And it is packed with photoreceptors.
Right.
The rods and cones.
So we have rods, which handle peripheral vision and let you see in dim light.
And we have cones.
I always tell students to remember, see for cones, see for color, and central vision.
I love that.
Cones need bright light.
Yeah.
And right in the center of that retina is the macula.
And within the macula is this tiny pit called the fovea centralis.
Which is so important.
That specific area is responsible for your absolute sharpest, keenest vision.
If that area degrades, your central vision is just gone.
Okay, so that's the wiring.
Yeah.
But earlier I mentioned plumbing and pressure.
The front part of the eye is filled with a clear fluid, right?
The aqueous humor.
Right.
And the eye is constantly producing this fluid to bring nutrients to the tissues.
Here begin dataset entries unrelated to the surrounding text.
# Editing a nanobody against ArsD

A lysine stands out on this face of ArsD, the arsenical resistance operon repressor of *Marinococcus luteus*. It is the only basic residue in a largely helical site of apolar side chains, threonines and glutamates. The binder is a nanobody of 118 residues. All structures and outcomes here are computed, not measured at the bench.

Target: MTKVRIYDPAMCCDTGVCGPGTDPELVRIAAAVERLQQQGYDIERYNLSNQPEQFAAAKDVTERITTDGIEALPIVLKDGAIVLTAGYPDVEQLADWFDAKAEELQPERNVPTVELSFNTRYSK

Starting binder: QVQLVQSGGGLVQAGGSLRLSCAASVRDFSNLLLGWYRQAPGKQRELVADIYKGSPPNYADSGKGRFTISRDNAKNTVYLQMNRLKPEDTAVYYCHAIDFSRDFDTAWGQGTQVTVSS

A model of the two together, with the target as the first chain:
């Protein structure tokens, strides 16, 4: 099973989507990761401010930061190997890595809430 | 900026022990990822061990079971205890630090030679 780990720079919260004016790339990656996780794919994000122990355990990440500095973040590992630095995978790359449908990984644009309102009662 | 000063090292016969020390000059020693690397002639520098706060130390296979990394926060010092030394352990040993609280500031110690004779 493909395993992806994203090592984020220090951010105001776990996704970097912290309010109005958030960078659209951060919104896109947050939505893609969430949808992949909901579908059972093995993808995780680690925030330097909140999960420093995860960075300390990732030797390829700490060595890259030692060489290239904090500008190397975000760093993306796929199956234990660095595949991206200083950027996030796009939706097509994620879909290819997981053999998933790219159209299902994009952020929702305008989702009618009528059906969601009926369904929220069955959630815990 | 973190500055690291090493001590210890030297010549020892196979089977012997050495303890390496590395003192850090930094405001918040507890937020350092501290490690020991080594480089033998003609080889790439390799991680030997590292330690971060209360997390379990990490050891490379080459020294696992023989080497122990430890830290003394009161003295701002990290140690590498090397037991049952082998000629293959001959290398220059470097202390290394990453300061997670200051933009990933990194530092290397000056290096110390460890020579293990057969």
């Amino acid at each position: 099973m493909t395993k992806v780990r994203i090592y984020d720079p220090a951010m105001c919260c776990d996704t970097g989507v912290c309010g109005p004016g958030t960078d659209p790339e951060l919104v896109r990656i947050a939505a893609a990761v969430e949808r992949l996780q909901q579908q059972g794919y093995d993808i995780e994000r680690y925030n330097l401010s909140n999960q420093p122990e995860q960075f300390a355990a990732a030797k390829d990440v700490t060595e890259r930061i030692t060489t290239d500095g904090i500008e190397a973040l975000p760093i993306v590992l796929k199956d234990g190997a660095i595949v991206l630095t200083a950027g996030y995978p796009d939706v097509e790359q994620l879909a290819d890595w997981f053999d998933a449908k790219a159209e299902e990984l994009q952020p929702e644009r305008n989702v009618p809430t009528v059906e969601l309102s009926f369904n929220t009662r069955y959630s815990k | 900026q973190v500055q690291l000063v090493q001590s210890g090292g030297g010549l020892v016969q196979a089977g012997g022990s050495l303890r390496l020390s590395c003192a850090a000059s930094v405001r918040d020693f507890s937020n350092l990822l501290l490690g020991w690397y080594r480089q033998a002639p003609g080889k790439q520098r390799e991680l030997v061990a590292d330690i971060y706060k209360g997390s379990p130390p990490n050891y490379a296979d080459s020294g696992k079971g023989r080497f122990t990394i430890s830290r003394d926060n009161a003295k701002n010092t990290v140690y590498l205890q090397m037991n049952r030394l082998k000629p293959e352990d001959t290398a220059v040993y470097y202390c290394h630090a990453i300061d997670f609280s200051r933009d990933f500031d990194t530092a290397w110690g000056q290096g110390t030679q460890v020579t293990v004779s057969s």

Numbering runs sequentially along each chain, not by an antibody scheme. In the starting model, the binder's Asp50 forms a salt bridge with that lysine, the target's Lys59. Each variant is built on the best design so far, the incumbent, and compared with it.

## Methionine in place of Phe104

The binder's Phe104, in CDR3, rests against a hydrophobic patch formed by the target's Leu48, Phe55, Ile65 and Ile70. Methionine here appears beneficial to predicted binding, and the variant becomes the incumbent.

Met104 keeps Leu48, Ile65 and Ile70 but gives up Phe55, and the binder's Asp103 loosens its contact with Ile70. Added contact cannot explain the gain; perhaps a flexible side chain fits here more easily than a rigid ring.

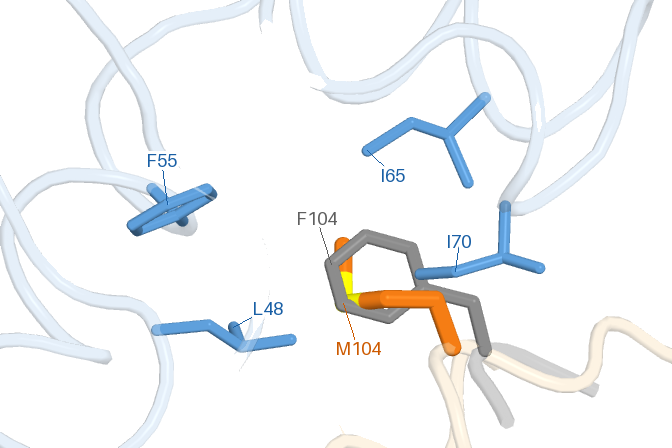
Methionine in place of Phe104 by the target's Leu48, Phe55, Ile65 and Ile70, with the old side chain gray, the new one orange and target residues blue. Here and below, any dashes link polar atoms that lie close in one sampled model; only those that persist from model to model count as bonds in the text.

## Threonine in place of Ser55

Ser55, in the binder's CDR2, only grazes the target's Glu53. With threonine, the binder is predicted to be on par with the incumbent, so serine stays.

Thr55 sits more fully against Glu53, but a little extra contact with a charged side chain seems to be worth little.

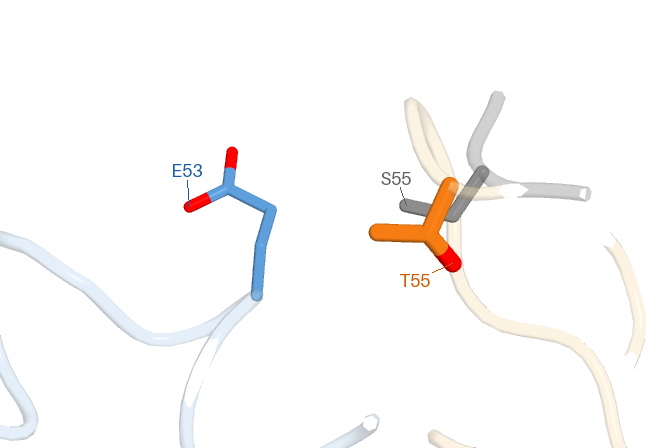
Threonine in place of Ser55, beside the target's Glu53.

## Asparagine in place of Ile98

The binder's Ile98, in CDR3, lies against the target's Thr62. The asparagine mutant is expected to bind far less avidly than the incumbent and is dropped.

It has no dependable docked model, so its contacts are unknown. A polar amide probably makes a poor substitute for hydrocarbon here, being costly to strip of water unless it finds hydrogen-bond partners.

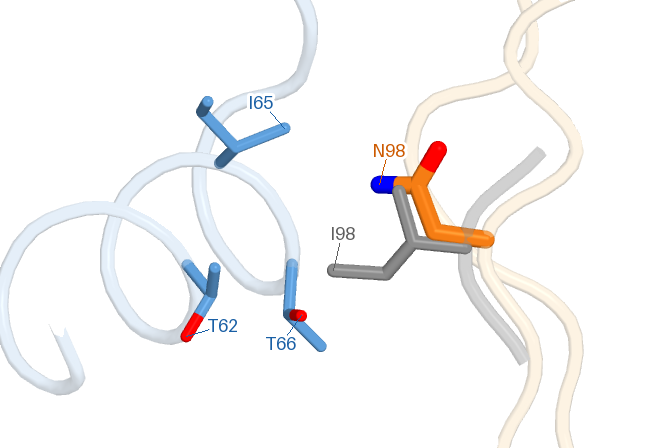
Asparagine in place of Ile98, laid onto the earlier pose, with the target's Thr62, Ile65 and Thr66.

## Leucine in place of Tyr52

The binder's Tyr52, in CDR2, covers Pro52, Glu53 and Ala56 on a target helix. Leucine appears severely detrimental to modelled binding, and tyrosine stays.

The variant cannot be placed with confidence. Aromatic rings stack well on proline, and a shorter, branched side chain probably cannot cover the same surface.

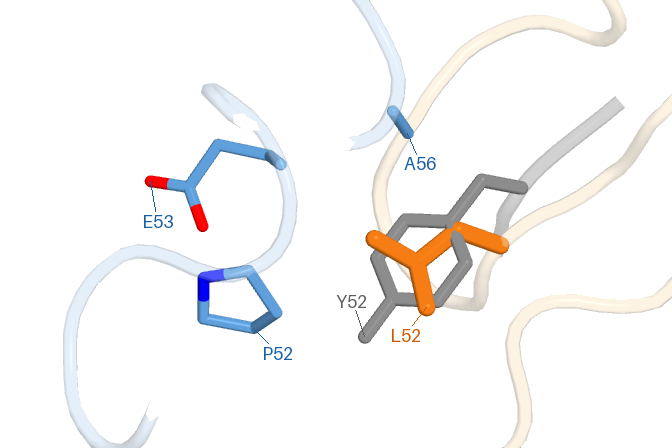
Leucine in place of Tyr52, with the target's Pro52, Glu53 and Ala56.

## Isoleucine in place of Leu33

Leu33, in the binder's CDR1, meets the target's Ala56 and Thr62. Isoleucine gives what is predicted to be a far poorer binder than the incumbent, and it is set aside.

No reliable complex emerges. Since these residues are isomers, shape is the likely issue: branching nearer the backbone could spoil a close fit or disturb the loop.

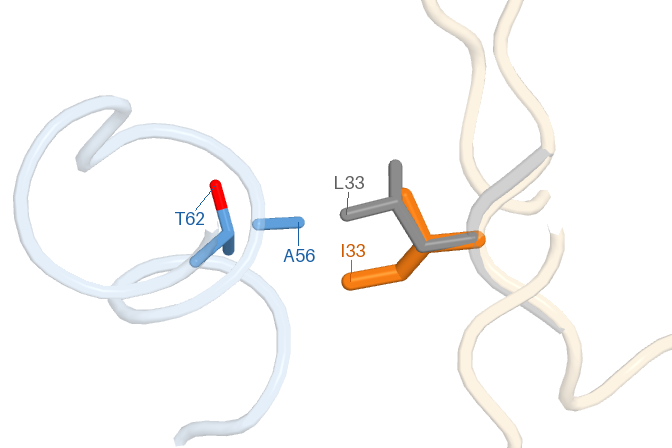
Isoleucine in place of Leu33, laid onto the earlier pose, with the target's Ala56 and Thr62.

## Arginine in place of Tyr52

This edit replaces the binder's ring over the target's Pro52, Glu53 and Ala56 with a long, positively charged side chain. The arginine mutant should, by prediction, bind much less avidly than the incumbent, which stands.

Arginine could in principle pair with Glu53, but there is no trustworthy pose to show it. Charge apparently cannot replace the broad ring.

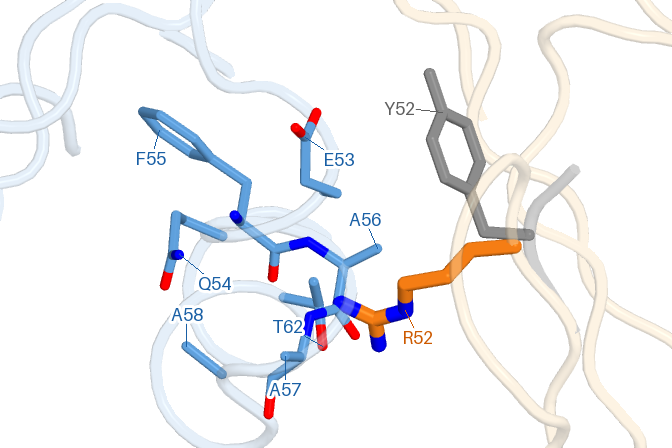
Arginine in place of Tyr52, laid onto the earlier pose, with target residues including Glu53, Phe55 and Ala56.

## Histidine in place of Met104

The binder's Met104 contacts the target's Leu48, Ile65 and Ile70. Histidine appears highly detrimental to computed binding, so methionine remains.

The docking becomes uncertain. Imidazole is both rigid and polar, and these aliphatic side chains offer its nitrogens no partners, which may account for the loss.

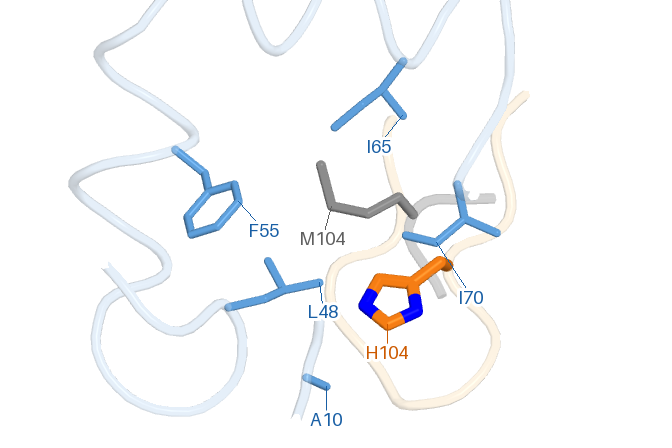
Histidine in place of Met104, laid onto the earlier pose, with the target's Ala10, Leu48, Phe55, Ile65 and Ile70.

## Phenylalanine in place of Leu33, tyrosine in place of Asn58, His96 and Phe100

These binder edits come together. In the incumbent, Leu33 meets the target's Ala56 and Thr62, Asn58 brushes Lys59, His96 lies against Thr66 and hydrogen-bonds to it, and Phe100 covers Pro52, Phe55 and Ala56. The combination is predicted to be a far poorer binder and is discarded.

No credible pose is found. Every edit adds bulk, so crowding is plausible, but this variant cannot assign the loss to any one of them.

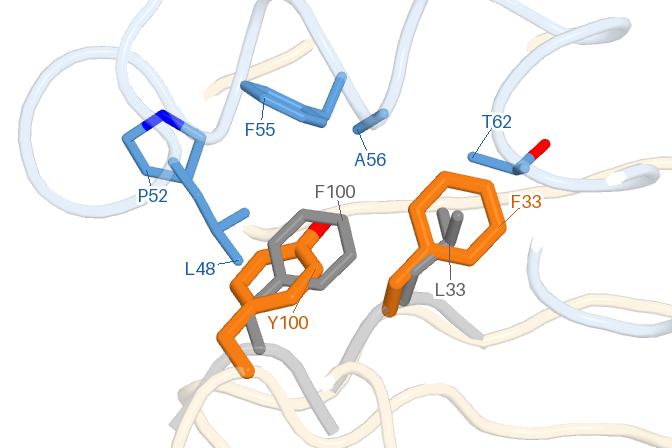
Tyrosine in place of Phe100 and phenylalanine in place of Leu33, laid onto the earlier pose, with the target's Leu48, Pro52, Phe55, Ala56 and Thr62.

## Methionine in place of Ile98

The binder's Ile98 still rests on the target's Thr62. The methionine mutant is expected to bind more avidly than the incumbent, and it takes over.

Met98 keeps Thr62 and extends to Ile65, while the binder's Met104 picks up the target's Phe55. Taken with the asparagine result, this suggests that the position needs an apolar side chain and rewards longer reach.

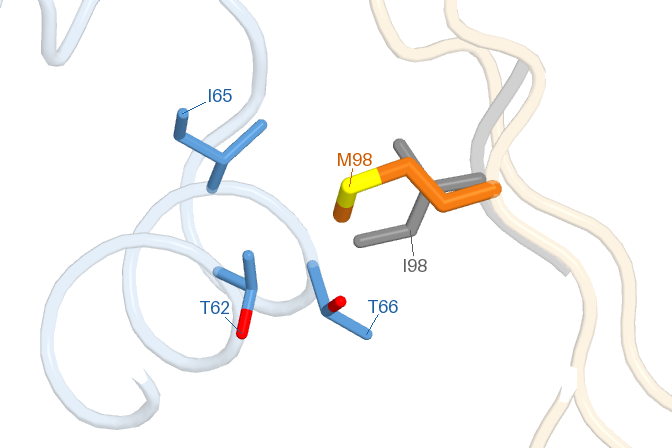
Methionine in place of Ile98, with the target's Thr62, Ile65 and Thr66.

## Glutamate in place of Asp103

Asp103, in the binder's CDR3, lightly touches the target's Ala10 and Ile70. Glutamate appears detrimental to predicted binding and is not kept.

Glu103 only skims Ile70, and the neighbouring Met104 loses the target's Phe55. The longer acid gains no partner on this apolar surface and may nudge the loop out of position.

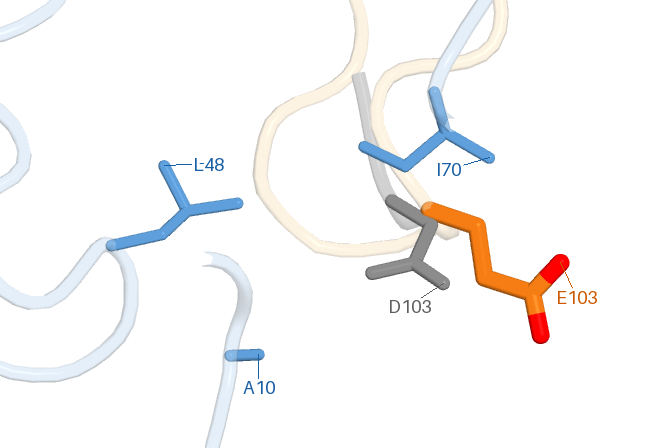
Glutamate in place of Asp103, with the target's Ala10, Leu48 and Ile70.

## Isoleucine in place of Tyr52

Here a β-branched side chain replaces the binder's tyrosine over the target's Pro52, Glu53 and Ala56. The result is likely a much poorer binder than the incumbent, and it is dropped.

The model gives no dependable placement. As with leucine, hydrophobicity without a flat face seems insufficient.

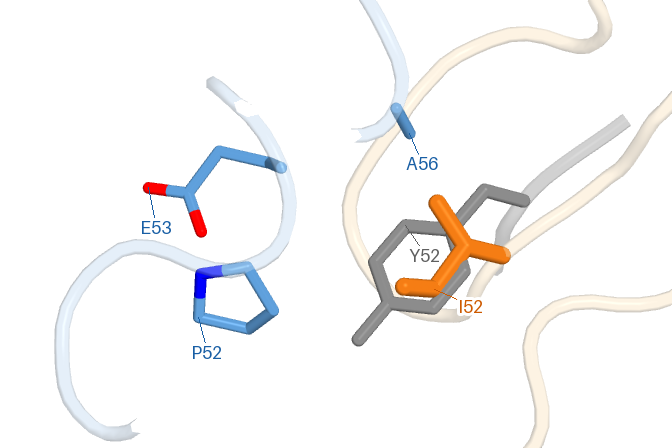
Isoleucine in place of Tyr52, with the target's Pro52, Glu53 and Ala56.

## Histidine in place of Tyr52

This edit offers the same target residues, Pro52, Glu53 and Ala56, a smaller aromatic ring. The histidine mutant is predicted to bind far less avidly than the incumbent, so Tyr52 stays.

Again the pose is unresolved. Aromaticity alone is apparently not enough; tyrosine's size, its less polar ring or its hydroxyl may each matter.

Which means it also has to constantly drain it away to maintain a stable pressure.
Exactly.
It drains out through this passageway called the canal of Schlem.
I like to think of the canal of Schlem as the eye's primary pressure release valve.
That internal pressure is critical for maintaining the eye's shape.
Normal intraocular pressure, or IOP, sits strictly between 10 and 21 millimeters of mercury.
10 to 21.
Memorize that number.
Yes.
If that canal of Schlem gets blocked, the fluid keeps being produced, but it has literally nowhere to go.
The pressure inevitably builds, and that's when you start physically crushing the delicate optic nerve.
Which is terrifying.
And that brings us to the diagnostic tests.
If a provider wants to check the blood flow in the back of the eye, like looking at those vessels in the choroid, they use fluorescein angiography.
Right.
They inject a systemic dye into the patient's arm to photograph the ocular circulation.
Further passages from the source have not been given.